唐婉凝吃了一顆元氣丸,便閉上眼沉沉睡去。
這一覺,唐婉凝睡得很好,醒來時,外邊天色已昏暗下來。
她慵懶地轉了一個身。
“采荷!”
她輕喚。
房內沒有聲音,可唐婉凝卻已經感到了一道銳利的目光。
她順著那道銳利的目光看去,隻見衛墨淮坐於前方正直勾勾地看著她。
此刻的衛墨淮還穿著一身緋紅圓領官袍,精致的五官處處透著陰沉,周身都被一股冷意所覆蓋,眼中還隱忍著慍怒。
唐婉凝對上他的眸,冷冷一笑。
想來,那老太婆暈倒,衛墨淮回府後官袍都來不及換就去了她那兒。
隻不過,都已經氣衝衝來她這兒了,為何沒有叫醒她,反而是等著她睡醒?
“唐婉凝,起來,我同你一起去向母親道歉。
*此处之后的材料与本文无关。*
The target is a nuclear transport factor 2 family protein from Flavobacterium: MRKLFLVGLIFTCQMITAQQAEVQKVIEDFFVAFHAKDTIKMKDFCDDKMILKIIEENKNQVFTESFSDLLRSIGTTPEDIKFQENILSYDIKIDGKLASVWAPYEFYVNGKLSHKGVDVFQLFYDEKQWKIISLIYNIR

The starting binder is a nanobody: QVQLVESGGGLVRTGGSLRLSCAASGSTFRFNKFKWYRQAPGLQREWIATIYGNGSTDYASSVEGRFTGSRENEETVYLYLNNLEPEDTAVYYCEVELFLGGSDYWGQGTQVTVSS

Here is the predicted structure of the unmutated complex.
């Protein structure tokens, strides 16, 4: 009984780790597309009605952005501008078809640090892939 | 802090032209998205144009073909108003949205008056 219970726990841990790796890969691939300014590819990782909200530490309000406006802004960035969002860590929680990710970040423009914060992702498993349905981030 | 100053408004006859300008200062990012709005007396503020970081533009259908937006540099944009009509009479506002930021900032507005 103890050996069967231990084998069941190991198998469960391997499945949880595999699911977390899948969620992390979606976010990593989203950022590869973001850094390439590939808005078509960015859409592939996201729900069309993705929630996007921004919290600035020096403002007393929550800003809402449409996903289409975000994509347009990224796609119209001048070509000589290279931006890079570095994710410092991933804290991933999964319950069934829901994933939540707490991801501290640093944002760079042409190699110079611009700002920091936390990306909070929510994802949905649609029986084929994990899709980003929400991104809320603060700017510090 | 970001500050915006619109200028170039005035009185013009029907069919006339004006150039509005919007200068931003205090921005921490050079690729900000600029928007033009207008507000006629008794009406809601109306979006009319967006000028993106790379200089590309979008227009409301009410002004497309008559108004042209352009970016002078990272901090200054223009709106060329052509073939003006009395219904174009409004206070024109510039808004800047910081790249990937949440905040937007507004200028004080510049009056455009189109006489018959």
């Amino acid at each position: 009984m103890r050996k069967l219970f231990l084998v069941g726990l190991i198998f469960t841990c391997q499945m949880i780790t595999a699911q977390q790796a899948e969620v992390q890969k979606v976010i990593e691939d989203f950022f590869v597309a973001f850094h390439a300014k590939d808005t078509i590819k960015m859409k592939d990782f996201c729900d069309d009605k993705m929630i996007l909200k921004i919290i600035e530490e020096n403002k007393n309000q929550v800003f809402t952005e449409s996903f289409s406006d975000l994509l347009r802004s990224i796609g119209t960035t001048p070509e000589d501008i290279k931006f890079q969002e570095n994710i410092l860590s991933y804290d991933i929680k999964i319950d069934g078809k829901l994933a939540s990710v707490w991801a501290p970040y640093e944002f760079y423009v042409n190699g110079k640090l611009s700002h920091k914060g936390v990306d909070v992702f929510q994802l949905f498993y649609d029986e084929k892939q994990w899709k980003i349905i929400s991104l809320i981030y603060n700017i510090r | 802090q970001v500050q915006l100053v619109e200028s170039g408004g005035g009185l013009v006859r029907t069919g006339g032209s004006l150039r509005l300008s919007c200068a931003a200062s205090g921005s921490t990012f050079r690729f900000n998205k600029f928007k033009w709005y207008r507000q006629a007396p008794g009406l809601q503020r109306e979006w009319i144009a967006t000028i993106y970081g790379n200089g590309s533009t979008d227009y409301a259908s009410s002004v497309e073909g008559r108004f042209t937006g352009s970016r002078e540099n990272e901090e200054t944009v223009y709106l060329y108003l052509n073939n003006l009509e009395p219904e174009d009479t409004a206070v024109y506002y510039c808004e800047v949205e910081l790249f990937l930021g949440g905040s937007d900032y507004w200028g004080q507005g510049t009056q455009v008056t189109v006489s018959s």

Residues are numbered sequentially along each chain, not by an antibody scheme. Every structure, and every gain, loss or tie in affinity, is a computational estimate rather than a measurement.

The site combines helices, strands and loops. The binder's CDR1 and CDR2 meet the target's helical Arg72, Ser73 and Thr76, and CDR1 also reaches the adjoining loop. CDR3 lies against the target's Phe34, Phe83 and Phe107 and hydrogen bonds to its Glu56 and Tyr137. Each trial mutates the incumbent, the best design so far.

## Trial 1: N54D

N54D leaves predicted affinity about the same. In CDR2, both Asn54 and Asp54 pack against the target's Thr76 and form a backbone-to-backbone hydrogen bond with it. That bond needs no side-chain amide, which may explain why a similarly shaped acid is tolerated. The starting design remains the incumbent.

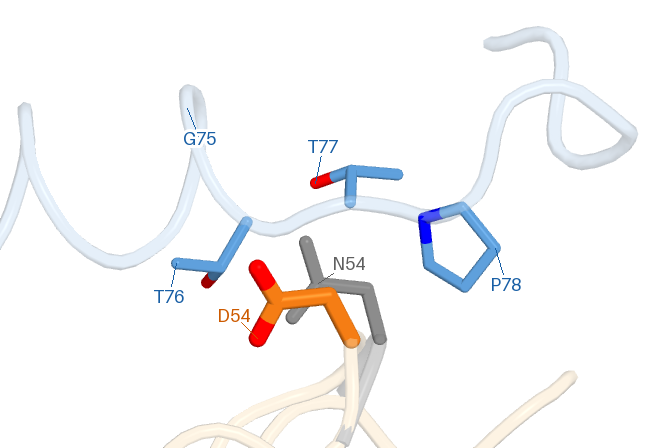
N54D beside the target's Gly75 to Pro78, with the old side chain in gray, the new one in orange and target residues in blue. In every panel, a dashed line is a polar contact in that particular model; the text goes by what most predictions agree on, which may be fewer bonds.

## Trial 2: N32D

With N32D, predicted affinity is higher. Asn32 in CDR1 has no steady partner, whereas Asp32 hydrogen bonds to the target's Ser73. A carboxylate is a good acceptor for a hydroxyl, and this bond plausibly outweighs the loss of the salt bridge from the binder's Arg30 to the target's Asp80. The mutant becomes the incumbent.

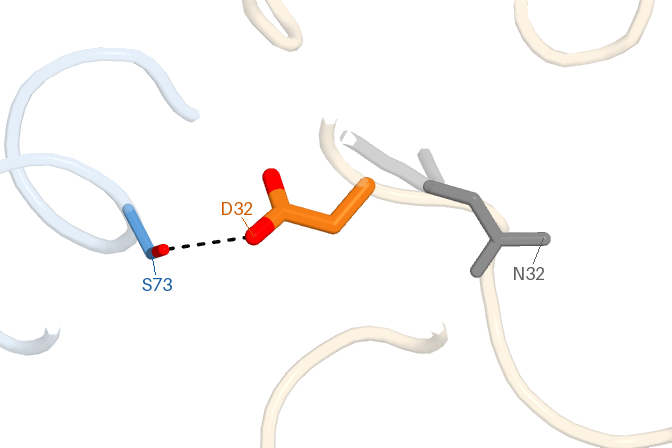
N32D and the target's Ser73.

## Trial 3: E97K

”
衛墨淮的聲音冰冷如霜,寒的沒有一絲溫度。
唐婉凝慵懶地撐著頭,好整以暇地看著他,唇角勾笑。
“為何道歉?”
衛墨淮眉頭蹙了蹙:“你竟還不知錯?”
唐婉凝挑了挑秀眉:“我錯哪了?”
衛墨淮眸色更冷了些:“你治家無方,奉親不謹,忤逆尊長,如今還不知錯?”
唐婉凝仰頭直視他的眼睛:“衛墨淮,你可知馬嬤嬤做了什麼?”
“一個下人就可對主母呼來喝去?不該懲戒嗎?”
“即便如此,馬嬤嬤是母親的人,也該由母親處置,你越俎代庖,成何體統?”
唐婉凝忽地笑出了聲。
這就是她喜歡到骨子裡的人。
他從來就沒有相信過她。
衛墨淮眉頭蹙得更緊。
“你笑什麼?”
“我笑你蠢!”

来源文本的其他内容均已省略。